Items from a dataset:

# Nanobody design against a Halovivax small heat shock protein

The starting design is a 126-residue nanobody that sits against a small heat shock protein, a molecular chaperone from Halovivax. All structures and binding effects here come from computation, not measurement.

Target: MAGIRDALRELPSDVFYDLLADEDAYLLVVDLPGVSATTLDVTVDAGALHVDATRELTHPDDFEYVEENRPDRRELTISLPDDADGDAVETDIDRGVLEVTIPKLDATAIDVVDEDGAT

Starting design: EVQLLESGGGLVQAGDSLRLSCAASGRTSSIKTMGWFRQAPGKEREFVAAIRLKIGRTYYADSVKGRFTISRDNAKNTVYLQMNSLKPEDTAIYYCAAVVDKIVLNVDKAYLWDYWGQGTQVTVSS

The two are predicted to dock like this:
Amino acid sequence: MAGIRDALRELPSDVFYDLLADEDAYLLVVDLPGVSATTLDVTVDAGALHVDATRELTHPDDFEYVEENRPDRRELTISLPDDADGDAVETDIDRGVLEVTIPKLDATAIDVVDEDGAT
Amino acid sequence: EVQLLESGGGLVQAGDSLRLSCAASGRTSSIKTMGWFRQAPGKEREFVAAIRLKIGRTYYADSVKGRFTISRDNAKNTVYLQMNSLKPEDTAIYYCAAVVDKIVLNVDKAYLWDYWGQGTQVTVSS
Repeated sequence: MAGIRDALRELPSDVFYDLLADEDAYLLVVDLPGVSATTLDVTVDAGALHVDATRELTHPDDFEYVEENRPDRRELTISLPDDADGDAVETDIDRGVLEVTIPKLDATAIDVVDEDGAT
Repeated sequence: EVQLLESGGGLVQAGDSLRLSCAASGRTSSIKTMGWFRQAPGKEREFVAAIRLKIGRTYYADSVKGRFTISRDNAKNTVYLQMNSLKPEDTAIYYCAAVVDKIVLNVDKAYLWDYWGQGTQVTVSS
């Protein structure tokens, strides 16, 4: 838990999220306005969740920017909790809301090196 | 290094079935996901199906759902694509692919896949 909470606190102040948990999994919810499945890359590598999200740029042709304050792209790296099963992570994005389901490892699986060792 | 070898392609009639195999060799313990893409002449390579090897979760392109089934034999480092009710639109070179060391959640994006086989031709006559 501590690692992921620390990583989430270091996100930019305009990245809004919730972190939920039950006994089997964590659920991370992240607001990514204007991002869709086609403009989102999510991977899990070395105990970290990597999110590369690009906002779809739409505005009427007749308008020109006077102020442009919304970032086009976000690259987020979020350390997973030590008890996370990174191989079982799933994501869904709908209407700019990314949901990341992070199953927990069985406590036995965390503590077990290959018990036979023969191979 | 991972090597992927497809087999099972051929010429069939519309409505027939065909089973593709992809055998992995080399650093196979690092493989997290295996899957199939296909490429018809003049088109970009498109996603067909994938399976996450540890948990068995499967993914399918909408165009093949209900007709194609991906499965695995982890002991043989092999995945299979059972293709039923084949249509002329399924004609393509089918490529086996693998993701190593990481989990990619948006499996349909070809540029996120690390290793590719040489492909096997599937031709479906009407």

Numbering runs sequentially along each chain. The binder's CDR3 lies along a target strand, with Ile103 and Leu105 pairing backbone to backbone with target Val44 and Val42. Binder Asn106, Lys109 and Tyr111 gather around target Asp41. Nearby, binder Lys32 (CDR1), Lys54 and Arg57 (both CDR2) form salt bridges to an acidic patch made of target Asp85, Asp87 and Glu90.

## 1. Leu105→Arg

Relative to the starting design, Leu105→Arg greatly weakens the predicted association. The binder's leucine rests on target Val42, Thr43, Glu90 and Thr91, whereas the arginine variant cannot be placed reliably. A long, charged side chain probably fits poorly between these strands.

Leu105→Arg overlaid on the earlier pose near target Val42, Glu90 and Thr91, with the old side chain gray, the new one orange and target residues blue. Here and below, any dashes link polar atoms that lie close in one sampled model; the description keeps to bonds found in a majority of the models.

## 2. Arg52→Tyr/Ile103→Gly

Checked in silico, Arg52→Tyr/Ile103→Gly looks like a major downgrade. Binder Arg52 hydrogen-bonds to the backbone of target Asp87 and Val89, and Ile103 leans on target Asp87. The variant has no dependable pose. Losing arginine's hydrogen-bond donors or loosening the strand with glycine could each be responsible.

Work to be completed: Looking at the data above, state how many of its lines contain the word "bonds", and give nothing but that number.

Response area: 2